2 'nonpathogenic' Kelbsiella strains can cause HAIs, study finds

Three types of drug-resistant Klebsiella bacteria can cause life-threatening infections in hospital patients, according to a study published in mSphere.

Klebsiella bacteria, which have displayed growing antibiotic resistance in recent years, can cause hospital-acquired infections in the form of pneumonia, sepsis, wound infections and urinary tract infections.

To better understand Klebsiella bacteria, researchers sequenced the bacteria's entire genome from 1,777 clinical samples. Using the genomic information, researchers determined up to 12 percent of the samples had been misidentified as K. pneumoniae — the strain most attributed to HAIs.
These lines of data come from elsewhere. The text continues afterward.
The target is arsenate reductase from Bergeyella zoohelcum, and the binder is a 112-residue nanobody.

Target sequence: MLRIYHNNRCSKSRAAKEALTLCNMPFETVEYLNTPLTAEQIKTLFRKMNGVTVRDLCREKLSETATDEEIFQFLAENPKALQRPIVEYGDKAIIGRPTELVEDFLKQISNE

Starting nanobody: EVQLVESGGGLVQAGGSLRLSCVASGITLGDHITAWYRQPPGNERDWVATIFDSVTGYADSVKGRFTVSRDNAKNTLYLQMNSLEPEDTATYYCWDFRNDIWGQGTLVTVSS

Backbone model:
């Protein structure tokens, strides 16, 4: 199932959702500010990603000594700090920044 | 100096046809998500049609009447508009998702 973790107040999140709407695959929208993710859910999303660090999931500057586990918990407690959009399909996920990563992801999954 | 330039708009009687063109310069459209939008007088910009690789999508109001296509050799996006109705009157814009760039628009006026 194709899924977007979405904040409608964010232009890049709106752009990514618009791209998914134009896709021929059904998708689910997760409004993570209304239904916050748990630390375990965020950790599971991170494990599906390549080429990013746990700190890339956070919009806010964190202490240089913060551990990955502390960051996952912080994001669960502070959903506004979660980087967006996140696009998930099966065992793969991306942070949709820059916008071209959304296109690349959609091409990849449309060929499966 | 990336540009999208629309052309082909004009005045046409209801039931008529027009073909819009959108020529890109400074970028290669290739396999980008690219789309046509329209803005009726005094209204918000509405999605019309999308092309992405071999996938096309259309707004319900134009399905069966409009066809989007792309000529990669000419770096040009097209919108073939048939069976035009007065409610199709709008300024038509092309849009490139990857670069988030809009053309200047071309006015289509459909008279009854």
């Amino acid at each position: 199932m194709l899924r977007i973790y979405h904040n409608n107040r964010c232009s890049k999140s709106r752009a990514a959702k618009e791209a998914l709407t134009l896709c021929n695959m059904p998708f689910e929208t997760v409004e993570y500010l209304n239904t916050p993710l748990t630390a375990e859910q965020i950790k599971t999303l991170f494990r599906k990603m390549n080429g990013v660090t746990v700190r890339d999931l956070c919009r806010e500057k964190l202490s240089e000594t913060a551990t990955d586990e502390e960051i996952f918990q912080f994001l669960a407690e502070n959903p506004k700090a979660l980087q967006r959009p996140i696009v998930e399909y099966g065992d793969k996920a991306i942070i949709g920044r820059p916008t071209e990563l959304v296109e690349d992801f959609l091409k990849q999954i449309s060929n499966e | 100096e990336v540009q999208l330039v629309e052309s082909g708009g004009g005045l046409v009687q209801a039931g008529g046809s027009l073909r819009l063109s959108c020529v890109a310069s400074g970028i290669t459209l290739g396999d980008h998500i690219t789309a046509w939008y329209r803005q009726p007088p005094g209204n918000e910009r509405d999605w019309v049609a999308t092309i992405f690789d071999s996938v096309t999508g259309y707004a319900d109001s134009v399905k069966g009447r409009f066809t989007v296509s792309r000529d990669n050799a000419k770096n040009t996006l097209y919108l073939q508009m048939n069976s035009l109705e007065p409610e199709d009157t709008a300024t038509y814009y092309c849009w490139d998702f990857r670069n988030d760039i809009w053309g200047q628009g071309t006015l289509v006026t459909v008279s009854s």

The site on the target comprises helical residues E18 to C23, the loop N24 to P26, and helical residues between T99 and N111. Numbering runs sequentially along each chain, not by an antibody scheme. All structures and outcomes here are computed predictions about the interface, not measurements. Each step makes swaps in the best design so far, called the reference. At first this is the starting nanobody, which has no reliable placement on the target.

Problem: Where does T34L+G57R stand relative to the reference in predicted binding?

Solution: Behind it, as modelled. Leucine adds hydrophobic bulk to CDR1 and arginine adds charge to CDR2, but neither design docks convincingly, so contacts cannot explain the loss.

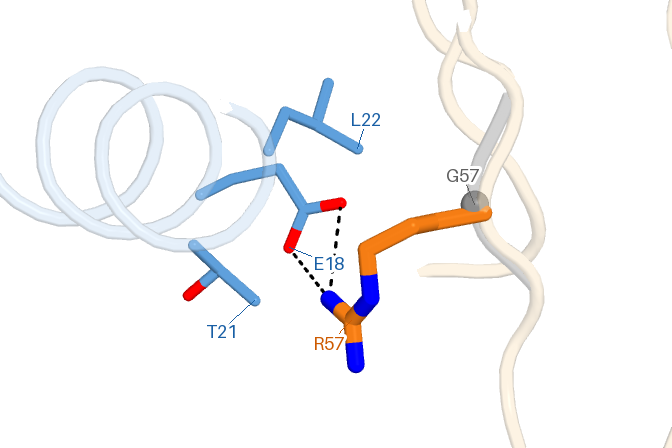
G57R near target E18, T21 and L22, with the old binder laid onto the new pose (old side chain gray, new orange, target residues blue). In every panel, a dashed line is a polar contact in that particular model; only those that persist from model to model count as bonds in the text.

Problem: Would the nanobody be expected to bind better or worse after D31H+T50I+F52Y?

The misidentified samples were from one of two related species, Klebsiella variicola or Klebsiella quasipneumoniae. These two strains had previously been classified as nonpathogenic bacteria.

"Not only are these cousins of K. pneumoniae causing similar infections, but they are also sharing these powerful drug resistance genes," said lead author S. Wesley Long, MD, PhD, associate medical director of the diagnostic microbiology lab at Houston Methodist Hospital. "In the race of trying to understand pathogens and find new antibiotics, or therapies outside the box of traditional antibiotics, this expands our knowledge of what pathogenic Klebsiella look like."